С Шарерами под каштаном.
Смерть.
Дискуссия с господином д’Ормоном за столом, философская. Безусловно самый блистательный из всех моих диспутов! Я говорю ему: «В вашем Ренане сидит скрытый Бергсон», на что старичок, не расслышав ни одного слова, отвечает: «Монаду надо понимать именно так, поверьте мне, я, я все это продумал, да и Демокрит…» Я (грубо): «Не верю Феокриту!» Он (обаятельно, с величайшим почтением): «Что? Гераклит? Конечно, конечно, в какой-то степени я разделяю ваши чувства, cher Monsieur, но гераклитовские горизонты…» Нас слушали благоговейно в глубоком молчании, весь стол сконцентрировался у наших уст, когда в конце старичок хлопнул меня по плечу: Nous sommes du même étage (мы с тобой одного уровня).
Гектор, Жан, Рауль, Доминик. 14, 15, 16 лет. Меняют приборы, носят еду, ловкие, танцующие — неужели этот балет лишь для того, чтобы обслужить нас, или же это мы объедаемся и распускаем как павлиний хвост наши достоинства только для того, чтобы они могли танцевать?
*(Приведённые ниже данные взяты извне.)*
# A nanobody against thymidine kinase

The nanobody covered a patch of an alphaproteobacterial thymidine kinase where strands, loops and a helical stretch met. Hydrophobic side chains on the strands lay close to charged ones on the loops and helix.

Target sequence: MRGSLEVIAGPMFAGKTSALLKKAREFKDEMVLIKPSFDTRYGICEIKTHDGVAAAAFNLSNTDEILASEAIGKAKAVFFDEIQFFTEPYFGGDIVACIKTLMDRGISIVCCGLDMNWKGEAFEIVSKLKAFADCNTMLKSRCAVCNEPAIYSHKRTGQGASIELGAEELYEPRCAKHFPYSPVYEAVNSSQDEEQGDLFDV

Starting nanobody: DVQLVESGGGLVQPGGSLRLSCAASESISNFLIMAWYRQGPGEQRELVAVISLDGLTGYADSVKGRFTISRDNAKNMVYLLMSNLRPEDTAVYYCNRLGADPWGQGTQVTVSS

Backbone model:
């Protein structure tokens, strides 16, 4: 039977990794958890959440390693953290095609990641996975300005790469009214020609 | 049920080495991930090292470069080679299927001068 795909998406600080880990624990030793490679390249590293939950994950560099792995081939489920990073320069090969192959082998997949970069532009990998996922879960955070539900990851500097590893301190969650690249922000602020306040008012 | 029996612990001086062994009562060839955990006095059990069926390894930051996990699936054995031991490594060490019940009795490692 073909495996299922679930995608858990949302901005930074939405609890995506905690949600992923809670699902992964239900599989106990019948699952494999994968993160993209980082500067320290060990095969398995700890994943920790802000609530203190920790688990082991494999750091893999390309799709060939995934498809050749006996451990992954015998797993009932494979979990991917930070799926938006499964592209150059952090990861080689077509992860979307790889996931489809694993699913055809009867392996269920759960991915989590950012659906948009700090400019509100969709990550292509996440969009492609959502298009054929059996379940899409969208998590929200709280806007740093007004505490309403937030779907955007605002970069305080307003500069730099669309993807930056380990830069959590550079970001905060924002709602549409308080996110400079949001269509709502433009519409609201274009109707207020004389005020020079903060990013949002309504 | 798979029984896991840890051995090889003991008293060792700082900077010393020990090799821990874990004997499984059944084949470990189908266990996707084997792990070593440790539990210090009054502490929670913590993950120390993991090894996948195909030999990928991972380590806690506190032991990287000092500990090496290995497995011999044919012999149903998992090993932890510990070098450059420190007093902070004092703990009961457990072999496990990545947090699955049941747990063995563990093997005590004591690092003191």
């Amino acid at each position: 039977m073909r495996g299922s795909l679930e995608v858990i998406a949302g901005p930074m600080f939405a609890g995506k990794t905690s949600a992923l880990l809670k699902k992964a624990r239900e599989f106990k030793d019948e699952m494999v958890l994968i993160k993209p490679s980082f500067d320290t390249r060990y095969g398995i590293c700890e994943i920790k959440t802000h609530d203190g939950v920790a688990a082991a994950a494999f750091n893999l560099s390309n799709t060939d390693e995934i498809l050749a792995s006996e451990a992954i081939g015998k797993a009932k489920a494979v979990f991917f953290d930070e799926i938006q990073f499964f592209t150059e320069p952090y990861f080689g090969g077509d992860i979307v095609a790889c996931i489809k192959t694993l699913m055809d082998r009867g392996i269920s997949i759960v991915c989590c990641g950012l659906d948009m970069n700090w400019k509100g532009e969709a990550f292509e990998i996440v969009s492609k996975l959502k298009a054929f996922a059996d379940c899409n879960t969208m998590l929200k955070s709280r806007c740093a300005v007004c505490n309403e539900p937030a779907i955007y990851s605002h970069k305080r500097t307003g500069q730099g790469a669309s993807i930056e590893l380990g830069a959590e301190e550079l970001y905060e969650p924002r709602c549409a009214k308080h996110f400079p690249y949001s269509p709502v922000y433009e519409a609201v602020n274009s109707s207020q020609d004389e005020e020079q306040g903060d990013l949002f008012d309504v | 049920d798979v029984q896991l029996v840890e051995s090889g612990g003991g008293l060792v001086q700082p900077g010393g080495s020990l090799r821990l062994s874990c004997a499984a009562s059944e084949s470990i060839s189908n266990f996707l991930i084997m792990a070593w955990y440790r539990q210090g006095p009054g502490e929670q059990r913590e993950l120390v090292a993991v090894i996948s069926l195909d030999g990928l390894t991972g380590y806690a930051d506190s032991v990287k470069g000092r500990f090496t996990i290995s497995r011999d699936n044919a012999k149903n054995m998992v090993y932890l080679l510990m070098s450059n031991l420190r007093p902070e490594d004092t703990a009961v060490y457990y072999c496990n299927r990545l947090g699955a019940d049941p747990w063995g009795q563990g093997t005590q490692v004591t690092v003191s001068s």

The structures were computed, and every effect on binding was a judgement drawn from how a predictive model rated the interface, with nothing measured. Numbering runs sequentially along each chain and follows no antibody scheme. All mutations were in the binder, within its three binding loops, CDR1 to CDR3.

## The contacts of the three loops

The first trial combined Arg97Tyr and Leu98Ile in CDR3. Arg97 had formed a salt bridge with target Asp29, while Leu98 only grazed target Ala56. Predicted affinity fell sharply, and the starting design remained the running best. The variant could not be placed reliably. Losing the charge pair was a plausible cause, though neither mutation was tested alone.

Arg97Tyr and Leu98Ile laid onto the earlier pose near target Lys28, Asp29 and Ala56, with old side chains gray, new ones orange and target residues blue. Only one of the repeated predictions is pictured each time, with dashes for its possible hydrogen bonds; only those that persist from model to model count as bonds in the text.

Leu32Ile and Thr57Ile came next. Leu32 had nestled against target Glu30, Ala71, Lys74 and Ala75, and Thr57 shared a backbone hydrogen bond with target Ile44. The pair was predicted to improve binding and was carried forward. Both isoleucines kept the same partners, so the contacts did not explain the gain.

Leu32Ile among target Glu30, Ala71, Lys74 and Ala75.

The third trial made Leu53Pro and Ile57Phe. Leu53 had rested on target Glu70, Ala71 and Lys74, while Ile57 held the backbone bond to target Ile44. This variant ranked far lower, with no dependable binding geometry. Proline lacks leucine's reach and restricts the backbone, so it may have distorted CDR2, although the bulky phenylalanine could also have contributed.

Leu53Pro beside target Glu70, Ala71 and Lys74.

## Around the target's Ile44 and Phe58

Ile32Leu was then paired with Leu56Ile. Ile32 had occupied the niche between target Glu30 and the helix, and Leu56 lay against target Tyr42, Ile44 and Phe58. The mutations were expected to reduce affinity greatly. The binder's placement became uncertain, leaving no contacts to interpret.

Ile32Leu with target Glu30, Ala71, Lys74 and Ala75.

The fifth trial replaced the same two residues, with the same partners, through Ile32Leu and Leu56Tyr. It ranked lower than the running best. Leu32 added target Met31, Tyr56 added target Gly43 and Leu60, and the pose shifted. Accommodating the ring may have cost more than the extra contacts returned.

К вечеру они покидают кухни и оставляют посудные шкафы, летят в парк, на спортплощадки, на теннисные корты, вскакивают на мотоциклы, и тогда св. Людовик, башня, готические фасады, конгрессы, съезды, художники, ученые — все это падает ниц перед этими детьми, как перед иноязычным захватчиком.
1966
[58]
Год с лишним прошел с тех пор, как я поселился в городке Ванс, в двадцати километрах от Ниццы, на склоне Приморских Альп — место шикарное, множество вилл, причудливо скрытых в пальмовых рощицах за стенами розовых кустов, в зарослях мимоз.